_About this exercise:_
The material below has pictures in it. Set down only the lines from the line containing "## Aspartate 79 to tyrosine" through the line containing "## Leucine 43", word for word, and leave the pictures behind.

[Opening Dataset entries section]

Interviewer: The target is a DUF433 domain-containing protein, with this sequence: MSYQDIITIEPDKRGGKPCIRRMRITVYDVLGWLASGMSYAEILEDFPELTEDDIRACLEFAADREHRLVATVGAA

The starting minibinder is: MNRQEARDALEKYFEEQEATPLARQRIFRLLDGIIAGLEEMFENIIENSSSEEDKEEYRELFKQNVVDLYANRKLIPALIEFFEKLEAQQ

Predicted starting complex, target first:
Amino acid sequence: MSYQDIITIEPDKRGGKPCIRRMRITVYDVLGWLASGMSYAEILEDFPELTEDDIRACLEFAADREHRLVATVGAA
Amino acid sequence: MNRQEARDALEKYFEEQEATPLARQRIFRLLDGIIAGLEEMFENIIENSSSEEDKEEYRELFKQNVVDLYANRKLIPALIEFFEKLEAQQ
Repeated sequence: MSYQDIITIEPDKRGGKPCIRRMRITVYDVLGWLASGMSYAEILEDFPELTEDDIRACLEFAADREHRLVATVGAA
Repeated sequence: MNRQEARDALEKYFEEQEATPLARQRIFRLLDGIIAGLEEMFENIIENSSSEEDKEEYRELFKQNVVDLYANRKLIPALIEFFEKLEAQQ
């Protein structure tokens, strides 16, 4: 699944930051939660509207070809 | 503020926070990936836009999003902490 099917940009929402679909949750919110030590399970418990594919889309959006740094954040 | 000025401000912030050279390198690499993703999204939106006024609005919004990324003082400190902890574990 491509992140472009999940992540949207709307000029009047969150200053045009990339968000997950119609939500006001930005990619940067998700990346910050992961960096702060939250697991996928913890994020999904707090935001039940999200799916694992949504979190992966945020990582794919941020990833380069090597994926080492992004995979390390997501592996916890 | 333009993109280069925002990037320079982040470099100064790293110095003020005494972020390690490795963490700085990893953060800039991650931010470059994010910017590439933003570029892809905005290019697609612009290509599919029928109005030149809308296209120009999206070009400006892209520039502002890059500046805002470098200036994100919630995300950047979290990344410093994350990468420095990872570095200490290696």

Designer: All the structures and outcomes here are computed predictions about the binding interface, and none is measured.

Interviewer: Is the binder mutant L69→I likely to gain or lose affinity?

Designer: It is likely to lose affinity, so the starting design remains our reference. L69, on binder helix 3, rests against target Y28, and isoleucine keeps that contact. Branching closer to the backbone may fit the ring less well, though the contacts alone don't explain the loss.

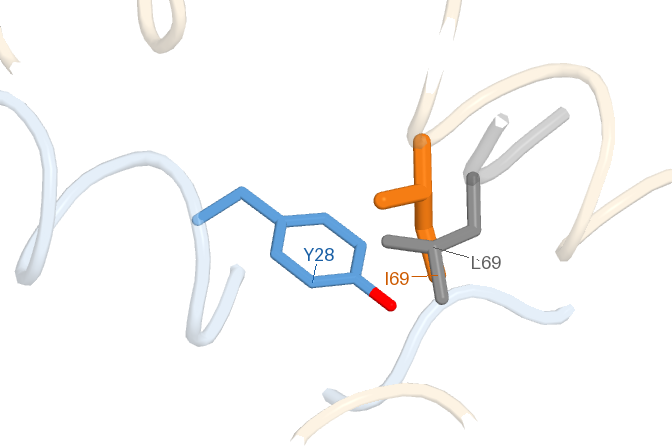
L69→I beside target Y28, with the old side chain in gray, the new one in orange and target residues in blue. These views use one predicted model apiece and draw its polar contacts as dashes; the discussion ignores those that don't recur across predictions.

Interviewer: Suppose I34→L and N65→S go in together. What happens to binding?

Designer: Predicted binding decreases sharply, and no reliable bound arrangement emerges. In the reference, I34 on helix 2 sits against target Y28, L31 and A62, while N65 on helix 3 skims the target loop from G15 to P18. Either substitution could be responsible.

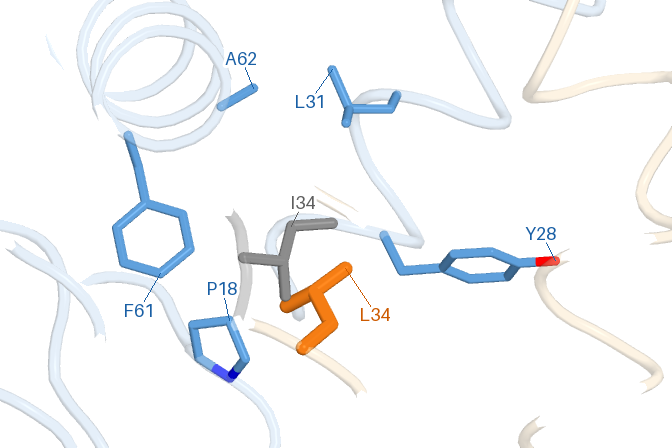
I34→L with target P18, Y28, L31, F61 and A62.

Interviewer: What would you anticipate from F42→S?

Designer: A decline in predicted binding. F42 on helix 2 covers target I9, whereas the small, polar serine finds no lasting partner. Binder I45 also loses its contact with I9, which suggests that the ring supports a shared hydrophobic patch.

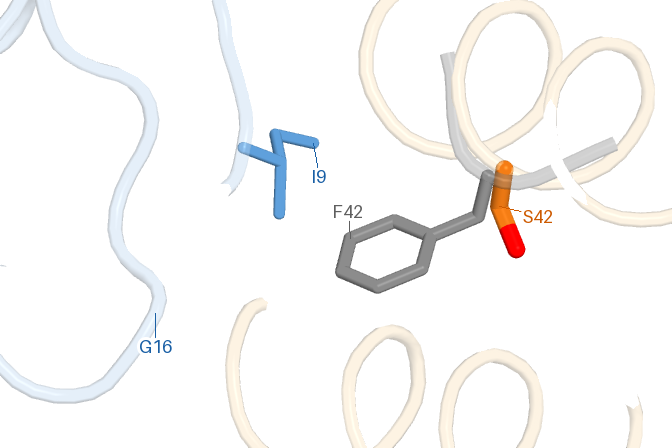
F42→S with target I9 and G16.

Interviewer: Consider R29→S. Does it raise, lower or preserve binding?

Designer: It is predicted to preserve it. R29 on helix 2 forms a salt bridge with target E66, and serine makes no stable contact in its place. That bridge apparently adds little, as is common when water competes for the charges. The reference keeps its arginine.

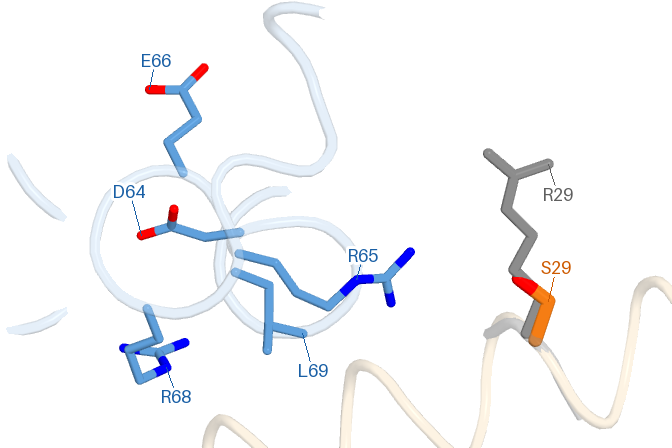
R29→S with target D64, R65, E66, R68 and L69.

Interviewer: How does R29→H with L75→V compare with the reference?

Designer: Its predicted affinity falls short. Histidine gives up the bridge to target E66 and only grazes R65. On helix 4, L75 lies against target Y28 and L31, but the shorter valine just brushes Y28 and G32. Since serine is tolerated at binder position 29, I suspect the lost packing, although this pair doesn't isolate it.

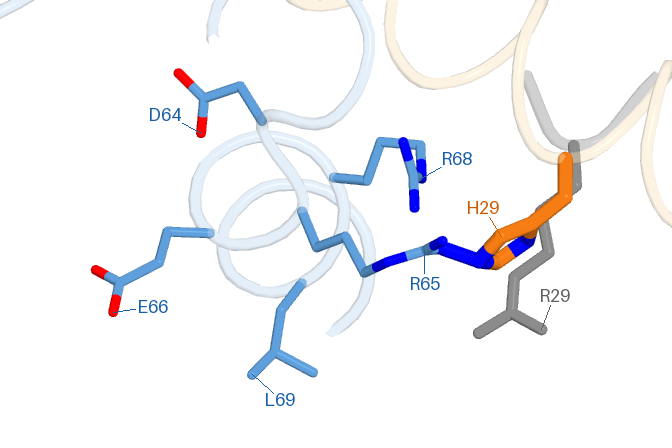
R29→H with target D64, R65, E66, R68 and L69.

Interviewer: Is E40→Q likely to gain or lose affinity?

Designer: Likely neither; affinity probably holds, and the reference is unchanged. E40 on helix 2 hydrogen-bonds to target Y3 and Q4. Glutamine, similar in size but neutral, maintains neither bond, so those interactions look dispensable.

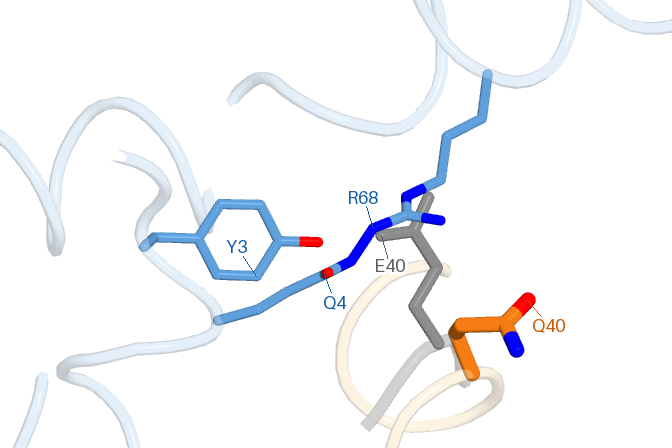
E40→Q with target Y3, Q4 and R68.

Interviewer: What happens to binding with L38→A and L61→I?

[Closing Dataset entries section]
[Opening Dataset entries section]

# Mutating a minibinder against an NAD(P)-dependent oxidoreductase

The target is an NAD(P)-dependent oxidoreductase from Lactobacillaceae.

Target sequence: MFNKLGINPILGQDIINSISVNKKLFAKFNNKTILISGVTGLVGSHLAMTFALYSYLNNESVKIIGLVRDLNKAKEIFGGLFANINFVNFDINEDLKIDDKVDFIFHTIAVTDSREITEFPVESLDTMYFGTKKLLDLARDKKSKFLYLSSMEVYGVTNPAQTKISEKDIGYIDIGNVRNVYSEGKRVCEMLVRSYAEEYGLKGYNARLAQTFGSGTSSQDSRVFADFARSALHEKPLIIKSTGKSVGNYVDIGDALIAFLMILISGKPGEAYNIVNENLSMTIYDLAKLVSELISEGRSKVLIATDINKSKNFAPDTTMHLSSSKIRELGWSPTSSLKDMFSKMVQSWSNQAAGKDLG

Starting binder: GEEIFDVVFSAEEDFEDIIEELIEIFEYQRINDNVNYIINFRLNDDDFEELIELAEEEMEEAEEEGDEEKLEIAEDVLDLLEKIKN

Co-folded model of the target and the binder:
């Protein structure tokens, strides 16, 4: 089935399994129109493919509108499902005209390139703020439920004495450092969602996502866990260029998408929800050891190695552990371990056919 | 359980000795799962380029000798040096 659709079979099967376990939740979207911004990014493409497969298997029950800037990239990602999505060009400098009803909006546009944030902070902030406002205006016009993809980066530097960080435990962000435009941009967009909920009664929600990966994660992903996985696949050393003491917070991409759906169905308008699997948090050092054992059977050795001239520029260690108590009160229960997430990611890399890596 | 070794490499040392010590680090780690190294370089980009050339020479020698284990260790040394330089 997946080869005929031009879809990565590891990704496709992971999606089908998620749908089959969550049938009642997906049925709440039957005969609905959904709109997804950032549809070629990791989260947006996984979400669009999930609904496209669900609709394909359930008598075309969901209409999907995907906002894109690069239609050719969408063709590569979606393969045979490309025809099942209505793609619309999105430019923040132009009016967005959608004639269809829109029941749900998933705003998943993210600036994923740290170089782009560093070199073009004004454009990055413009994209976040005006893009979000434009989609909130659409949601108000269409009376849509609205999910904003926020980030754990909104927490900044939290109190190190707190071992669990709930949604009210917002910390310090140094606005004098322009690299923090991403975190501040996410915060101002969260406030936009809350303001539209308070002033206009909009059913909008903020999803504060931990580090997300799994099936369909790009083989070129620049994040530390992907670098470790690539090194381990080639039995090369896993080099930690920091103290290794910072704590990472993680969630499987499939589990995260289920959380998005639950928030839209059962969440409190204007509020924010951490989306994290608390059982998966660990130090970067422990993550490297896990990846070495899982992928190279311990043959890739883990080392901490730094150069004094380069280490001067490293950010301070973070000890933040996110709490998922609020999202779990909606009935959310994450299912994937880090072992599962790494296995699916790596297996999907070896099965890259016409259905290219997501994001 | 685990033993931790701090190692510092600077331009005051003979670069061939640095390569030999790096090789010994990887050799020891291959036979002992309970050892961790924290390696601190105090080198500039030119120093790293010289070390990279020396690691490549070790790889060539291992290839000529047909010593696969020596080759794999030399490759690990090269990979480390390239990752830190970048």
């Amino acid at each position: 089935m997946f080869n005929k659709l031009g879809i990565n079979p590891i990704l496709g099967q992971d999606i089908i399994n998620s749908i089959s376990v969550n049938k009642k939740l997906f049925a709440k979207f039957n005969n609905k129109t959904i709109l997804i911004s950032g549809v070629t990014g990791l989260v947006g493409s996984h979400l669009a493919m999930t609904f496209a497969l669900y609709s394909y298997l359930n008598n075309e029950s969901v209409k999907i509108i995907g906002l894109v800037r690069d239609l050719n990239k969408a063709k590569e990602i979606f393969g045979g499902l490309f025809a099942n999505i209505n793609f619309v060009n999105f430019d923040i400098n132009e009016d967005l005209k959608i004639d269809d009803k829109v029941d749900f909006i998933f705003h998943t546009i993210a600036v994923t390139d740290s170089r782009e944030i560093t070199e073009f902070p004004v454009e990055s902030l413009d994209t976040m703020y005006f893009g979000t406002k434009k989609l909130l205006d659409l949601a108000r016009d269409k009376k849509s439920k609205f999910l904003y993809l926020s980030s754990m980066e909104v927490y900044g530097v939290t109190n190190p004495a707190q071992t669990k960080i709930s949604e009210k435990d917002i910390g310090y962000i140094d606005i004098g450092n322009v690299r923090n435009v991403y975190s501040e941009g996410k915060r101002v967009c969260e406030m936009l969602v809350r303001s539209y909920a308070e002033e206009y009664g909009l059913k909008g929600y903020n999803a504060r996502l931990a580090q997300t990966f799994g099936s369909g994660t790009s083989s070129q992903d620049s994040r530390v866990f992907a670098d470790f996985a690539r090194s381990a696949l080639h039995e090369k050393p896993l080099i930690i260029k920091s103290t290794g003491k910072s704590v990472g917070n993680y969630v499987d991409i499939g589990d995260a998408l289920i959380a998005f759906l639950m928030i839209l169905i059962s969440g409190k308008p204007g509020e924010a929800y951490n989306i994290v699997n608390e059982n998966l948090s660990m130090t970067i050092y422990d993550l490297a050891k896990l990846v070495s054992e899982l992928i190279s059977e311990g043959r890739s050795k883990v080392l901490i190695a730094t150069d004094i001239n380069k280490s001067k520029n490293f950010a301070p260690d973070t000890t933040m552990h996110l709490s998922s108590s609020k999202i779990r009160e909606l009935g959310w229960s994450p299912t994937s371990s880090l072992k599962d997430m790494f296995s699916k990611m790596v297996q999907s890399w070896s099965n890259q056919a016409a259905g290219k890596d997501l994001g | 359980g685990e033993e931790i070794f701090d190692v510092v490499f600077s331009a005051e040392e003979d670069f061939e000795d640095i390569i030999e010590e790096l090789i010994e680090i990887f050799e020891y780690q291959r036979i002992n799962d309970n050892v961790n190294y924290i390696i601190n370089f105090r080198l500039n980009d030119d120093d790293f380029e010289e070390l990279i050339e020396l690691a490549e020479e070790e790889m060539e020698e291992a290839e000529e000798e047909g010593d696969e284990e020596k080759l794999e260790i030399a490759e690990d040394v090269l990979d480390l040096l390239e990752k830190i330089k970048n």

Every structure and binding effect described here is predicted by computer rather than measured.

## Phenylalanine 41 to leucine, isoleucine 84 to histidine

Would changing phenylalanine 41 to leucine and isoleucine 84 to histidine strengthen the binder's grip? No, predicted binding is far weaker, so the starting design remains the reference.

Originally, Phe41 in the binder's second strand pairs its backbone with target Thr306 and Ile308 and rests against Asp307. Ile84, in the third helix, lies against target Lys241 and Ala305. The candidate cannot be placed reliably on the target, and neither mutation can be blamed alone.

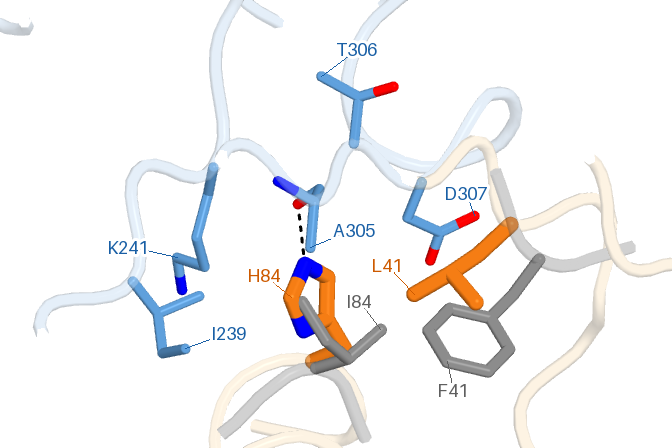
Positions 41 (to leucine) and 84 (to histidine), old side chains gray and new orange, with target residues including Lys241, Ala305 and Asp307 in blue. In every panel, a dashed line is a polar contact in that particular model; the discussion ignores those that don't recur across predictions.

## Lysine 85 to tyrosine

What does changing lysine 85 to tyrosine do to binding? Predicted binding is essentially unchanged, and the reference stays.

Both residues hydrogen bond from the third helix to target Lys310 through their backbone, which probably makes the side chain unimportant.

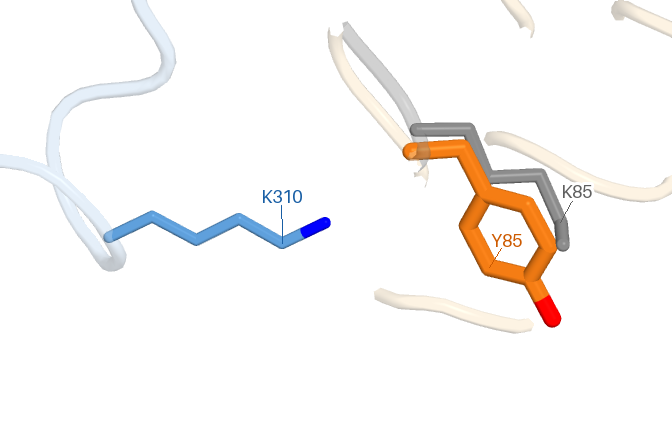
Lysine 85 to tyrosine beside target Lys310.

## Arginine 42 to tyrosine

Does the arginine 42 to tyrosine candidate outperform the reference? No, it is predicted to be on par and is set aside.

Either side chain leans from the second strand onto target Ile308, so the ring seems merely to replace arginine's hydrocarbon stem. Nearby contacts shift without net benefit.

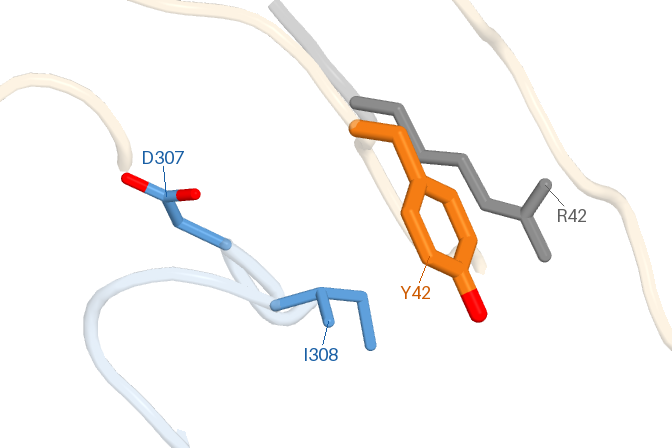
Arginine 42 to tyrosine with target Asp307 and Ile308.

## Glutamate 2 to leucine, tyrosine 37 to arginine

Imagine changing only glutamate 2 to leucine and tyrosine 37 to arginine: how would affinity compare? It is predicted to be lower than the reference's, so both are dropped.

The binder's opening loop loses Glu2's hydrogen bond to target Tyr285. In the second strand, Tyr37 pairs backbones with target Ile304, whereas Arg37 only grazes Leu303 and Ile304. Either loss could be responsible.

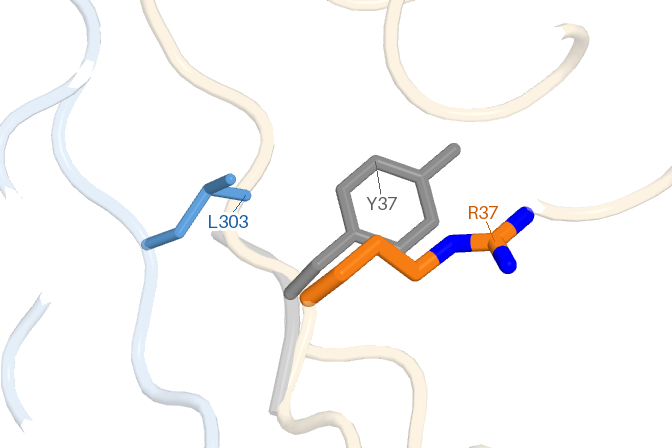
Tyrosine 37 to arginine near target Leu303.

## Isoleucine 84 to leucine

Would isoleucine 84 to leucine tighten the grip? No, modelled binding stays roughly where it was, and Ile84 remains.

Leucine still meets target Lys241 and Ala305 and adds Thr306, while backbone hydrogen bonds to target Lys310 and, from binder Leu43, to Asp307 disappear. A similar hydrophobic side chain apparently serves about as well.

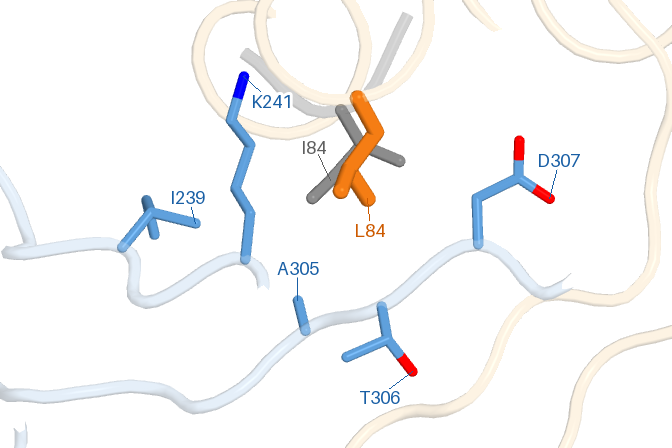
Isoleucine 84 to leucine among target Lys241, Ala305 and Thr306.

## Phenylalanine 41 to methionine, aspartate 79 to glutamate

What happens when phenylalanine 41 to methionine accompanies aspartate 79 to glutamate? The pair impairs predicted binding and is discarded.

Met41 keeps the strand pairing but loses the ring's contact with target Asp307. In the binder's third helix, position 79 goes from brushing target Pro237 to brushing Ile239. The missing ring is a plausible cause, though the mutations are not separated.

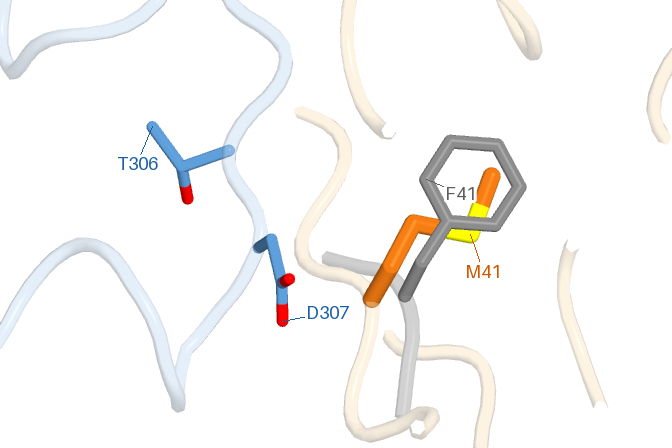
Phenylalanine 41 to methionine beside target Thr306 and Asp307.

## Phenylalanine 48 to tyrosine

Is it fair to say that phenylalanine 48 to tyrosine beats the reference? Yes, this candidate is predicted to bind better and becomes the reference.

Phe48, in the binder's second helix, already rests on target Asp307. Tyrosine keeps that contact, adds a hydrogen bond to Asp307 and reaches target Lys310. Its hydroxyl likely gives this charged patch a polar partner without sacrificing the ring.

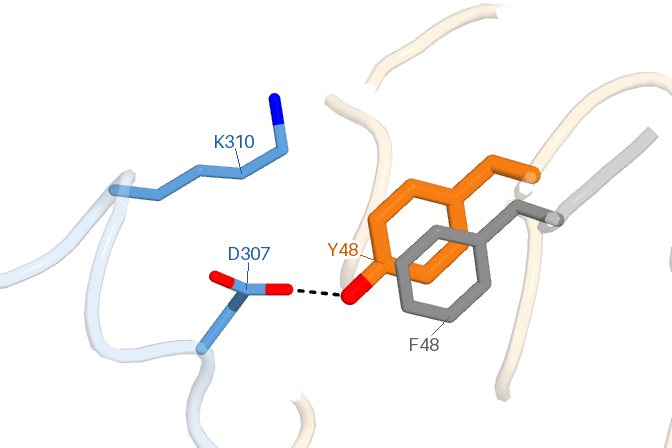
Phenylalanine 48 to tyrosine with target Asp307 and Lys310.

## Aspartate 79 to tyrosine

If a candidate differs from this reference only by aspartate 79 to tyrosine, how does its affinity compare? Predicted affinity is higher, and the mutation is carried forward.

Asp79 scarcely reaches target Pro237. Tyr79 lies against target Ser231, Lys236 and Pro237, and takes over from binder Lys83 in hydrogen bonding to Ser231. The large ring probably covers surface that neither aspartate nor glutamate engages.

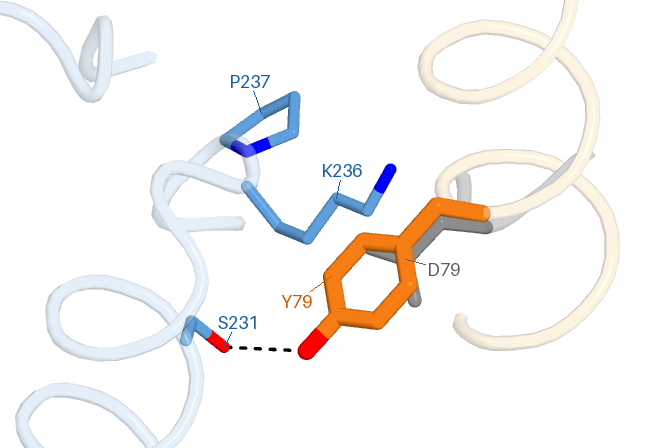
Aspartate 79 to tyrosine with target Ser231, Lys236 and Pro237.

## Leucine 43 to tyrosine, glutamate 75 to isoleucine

[Closing Dataset entries section]

_Output of the exercise:_
## Aspartate 79 to tyrosine

If a candidate differs from this reference only by aspartate 79 to tyrosine, how does its affinity compare? Predicted affinity is higher, and the mutation is carried forward.

Asp79 scarcely reaches target Pro237. Tyr79 lies against target Ser231, Lys236 and Pro237, and takes over from binder Lys83 in hydrogen bonding to Ser231. The large ring probably covers surface that neither aspartate nor glutamate engages.

Aspartate 79 to tyrosine with target Ser231, Lys236 and Pro237.

## Leucine 43 to tyrosine, glutamate 75 to isoleucine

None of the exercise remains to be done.